Prompt
Give the number of lines in the material below that contain the word "variant", and nothing else.

□ □ □ □ □ □ □

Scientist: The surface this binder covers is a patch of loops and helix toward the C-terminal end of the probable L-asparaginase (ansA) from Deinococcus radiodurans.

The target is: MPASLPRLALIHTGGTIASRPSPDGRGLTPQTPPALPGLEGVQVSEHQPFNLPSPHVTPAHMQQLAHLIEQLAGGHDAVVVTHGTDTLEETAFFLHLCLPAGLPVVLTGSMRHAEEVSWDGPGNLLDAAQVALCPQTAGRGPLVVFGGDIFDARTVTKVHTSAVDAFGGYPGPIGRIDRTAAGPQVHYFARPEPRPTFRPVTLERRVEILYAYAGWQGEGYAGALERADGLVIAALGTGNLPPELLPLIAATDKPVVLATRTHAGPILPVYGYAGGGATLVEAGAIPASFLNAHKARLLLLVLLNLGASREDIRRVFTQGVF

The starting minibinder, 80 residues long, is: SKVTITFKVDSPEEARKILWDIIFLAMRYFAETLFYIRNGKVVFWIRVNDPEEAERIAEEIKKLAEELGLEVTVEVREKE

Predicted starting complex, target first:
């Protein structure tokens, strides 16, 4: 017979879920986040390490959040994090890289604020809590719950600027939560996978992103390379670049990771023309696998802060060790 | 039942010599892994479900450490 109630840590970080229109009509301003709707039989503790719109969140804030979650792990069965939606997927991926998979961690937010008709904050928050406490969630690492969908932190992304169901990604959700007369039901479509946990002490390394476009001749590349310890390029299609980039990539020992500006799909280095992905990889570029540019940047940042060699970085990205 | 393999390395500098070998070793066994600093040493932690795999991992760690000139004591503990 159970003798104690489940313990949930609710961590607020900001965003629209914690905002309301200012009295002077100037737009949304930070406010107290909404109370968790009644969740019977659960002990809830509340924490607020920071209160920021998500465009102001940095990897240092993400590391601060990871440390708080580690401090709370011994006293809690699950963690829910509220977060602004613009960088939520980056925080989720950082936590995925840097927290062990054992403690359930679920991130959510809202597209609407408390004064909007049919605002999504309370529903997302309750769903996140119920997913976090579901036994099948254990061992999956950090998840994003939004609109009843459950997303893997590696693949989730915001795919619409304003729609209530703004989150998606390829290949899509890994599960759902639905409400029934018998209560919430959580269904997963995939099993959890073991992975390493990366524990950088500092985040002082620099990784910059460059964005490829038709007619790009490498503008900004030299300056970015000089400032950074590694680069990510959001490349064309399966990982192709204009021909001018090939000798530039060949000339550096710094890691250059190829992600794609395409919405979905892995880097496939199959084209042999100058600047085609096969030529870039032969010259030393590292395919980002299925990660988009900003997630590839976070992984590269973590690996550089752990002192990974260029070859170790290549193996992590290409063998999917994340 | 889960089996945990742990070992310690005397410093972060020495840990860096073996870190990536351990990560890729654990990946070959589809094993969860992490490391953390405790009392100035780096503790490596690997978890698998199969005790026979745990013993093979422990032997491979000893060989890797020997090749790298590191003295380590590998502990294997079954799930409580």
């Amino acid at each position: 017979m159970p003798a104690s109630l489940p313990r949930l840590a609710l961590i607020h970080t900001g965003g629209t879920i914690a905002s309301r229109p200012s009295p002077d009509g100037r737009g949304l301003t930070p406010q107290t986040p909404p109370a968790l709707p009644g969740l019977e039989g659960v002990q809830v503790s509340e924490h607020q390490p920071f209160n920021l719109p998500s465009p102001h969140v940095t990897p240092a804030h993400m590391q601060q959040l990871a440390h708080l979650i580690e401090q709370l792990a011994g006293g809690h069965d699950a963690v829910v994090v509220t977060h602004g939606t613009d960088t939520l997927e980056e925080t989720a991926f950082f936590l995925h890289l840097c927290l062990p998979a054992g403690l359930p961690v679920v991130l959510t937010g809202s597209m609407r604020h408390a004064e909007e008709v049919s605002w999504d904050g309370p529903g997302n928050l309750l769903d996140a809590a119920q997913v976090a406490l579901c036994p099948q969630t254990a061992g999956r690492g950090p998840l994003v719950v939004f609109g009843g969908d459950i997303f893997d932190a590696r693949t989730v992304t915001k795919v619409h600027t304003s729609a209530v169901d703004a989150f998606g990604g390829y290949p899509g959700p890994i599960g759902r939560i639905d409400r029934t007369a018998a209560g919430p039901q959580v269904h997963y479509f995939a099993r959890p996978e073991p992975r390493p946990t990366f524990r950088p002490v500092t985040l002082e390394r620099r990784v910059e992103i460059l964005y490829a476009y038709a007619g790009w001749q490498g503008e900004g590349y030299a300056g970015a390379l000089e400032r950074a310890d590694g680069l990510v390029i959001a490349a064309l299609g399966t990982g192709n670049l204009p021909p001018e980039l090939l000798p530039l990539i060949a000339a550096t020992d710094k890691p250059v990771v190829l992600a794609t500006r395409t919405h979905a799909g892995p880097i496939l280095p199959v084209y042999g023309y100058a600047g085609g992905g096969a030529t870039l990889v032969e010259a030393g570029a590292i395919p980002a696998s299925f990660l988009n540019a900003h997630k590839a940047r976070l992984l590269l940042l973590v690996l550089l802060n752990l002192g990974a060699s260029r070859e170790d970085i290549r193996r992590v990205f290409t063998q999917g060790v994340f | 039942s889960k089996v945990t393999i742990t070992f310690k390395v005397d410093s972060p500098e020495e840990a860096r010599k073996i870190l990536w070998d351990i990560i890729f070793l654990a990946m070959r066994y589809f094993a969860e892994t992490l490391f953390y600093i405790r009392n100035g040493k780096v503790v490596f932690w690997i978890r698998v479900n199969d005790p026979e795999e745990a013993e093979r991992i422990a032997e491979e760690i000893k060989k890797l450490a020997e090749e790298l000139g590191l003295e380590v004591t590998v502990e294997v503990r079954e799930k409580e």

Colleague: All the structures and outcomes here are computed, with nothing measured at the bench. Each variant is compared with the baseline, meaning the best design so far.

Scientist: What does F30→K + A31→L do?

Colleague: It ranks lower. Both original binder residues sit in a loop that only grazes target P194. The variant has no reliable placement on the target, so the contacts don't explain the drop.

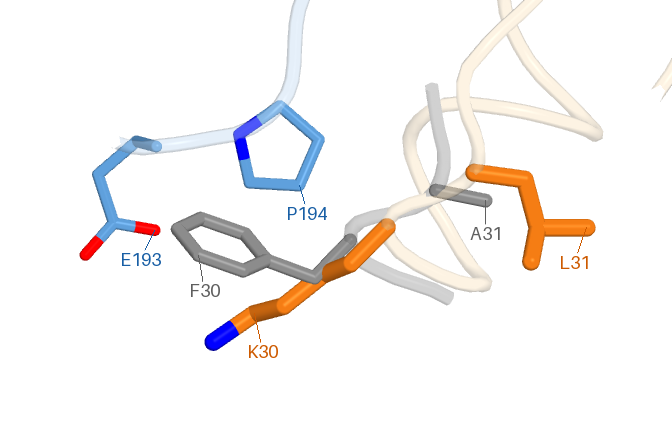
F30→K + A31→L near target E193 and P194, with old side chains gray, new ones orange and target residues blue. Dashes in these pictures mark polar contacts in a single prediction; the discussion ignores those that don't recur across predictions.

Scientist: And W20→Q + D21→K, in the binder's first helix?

□ □ □ □ □ □ □

Solution for this task
2